Elastic Containers are available to all Linux users from ElasticHosts’ datacentres, backed by Solid State Drive (SSD) storage for added performance. The company now has nine datacentres around the globe, with two in the UK, three in the USA, and one each in Canada, Amsterdam and Sydney.

The key to the pricing model is the fact that it can now track customer usage very closely, and can adjust the compute resources available to each container pretty much in real time. So as the workload changes, so the ElasticHosts system will add or remove resources in real time.

The minimum logged time period is 15minutes, so the difference between what resources are used and what are charged for is generally small. This compares favourably with accepted current usage and billing models where users can be significantly over-charged for usage.

An important part of this new service is the fact that ElasticHosts can present users with detailed graphs of their usage run-rate, showing the changes in service demand as they happen. This is generated from the monitoring data used to manage their service provisioning.

“This will be the first time that customers can actually see what resources they are consuming, and determine when they were being over-charged,” Davies said. “It will also identify the times when their demand rises to the point where goes over the limits set in their old contracts. These are the times when there staff or customers found the service level degraded or stopped, and customers got a 404 error message.”

Davies identified three main service scaling problems that exist today: fairly constant, known peak requirement, and automatic load balancing.

“Many users have operations that are fairly constant, with only the occasional peak in demand,” he said, “but they have to accommodate those peaks in their service plan, which means that most of the time their service is significantly wrongly-sized, and they have to pay for that.”

Some users will have a known peak requirement and will have a contract to cover that. But these take time and expertise to set up properly, and because they often require the additional resources to be manually spun up and brought online can still be quite crude in operation. So there will still be delays in the service ramping up where service levels to users and their customers can be negatively affected and periods when they are being over-charged for services that they no longer require.

“There are some services, AWS for example, that offer automatic load balancer services. These allow rules to be set up on the levels of available service provision. But they are still pretty crude on the basis of adding or removing a server at a time,” he said. “But this approach still then needs configuring, which requires expertise to do correctly and quickly.”

It also means that the tracking of demand, and the associated change in resources, is on the basis of large, server-sized chunks of resources, which again can mean times of poor service delivery or being charged for resources that are no longer required.

“These bursting mode service offerings are still always behind the curve of what resources the customer is actually using,” he added, “ whereas we can provide just about right on real time load management.

"We've analysed hundreds of servers from some of our largest customers and noticed two major differences: firstly, a server running a typical workload will see 50 percent cost saving versus other major IaaS clouds, since typically less than 50 percent of total capacity is used through a full weekly cycle. Secondly, a server which frequently runs below its peak capacity, either due to idle periods or because it only occasionally needs to handle a large load, can save 75 percent or more."

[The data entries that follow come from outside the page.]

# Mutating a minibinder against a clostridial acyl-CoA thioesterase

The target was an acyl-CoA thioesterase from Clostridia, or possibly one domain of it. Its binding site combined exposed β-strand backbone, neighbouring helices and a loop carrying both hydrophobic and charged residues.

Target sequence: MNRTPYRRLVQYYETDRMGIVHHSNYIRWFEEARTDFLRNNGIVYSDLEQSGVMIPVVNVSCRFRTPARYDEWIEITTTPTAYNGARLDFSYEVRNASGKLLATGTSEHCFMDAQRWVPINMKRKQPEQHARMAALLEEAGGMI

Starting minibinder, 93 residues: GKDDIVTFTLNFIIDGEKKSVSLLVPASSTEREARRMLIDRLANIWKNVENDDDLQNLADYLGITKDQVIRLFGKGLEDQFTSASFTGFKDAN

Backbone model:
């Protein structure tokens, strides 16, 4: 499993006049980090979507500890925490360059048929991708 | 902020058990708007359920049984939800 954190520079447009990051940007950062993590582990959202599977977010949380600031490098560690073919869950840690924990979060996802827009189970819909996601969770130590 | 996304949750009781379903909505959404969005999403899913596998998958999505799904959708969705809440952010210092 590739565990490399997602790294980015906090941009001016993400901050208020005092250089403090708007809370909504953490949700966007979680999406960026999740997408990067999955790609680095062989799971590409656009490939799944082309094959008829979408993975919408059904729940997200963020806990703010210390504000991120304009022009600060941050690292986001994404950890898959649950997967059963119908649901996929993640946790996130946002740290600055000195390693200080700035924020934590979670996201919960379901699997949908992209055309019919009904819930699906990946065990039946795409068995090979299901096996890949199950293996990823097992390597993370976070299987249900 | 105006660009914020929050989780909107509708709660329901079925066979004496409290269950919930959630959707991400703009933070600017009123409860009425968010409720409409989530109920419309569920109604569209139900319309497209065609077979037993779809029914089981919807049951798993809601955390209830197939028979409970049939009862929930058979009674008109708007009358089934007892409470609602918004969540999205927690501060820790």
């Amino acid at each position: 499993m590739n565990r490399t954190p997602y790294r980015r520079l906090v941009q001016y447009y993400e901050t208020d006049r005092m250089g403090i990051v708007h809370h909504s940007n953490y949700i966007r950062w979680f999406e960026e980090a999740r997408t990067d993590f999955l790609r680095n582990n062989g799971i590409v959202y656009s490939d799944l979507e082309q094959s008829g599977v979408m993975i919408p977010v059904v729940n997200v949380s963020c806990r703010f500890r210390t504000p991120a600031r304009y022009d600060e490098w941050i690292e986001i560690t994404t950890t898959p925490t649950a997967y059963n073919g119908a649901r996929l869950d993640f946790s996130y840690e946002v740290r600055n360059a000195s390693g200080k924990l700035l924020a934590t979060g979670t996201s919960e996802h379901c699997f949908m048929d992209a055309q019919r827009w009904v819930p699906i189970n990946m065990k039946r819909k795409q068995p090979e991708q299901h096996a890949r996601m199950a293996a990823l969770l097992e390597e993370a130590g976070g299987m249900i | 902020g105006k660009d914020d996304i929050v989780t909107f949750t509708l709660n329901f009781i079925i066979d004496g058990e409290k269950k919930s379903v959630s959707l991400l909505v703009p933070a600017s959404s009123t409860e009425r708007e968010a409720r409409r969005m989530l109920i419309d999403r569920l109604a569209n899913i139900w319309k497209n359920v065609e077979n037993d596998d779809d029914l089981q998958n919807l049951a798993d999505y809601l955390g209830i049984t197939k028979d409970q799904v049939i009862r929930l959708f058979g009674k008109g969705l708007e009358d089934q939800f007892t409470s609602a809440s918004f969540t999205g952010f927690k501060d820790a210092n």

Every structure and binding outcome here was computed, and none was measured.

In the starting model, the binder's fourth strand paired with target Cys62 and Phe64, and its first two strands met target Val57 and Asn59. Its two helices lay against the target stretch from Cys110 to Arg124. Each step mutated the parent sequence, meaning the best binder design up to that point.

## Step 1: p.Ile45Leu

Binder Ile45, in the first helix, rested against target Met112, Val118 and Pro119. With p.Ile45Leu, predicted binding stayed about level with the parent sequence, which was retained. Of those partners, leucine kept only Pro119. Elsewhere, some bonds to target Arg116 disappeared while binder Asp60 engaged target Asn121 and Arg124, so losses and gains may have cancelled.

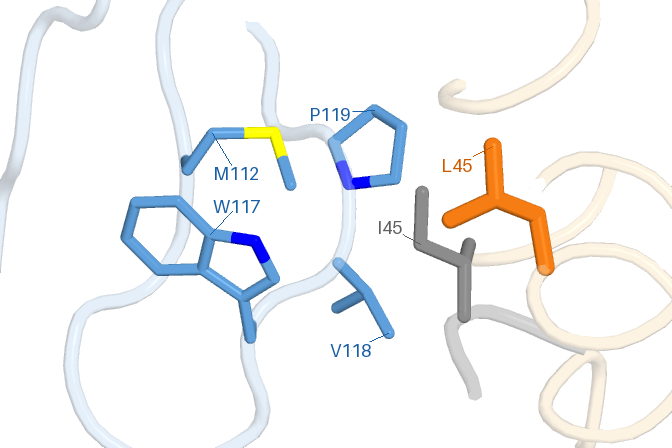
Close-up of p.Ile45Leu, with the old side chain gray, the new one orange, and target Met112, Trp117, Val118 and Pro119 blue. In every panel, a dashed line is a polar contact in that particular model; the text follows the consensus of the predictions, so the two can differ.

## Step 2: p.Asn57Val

According to Davies, this new approach can also reduce disaster recovery costs. Elastic Containers can strip out a claimed 80 percent or more of these costs, as a fully-configured version of the primary server – commonly known as a ‘hot spare’ – can be running continuously. This removes the need for companies to replicate between 50 and 100 percent of their servers as ‘hot spares’, constantly provisioning them at full capacity: effectively paying for capacity twice.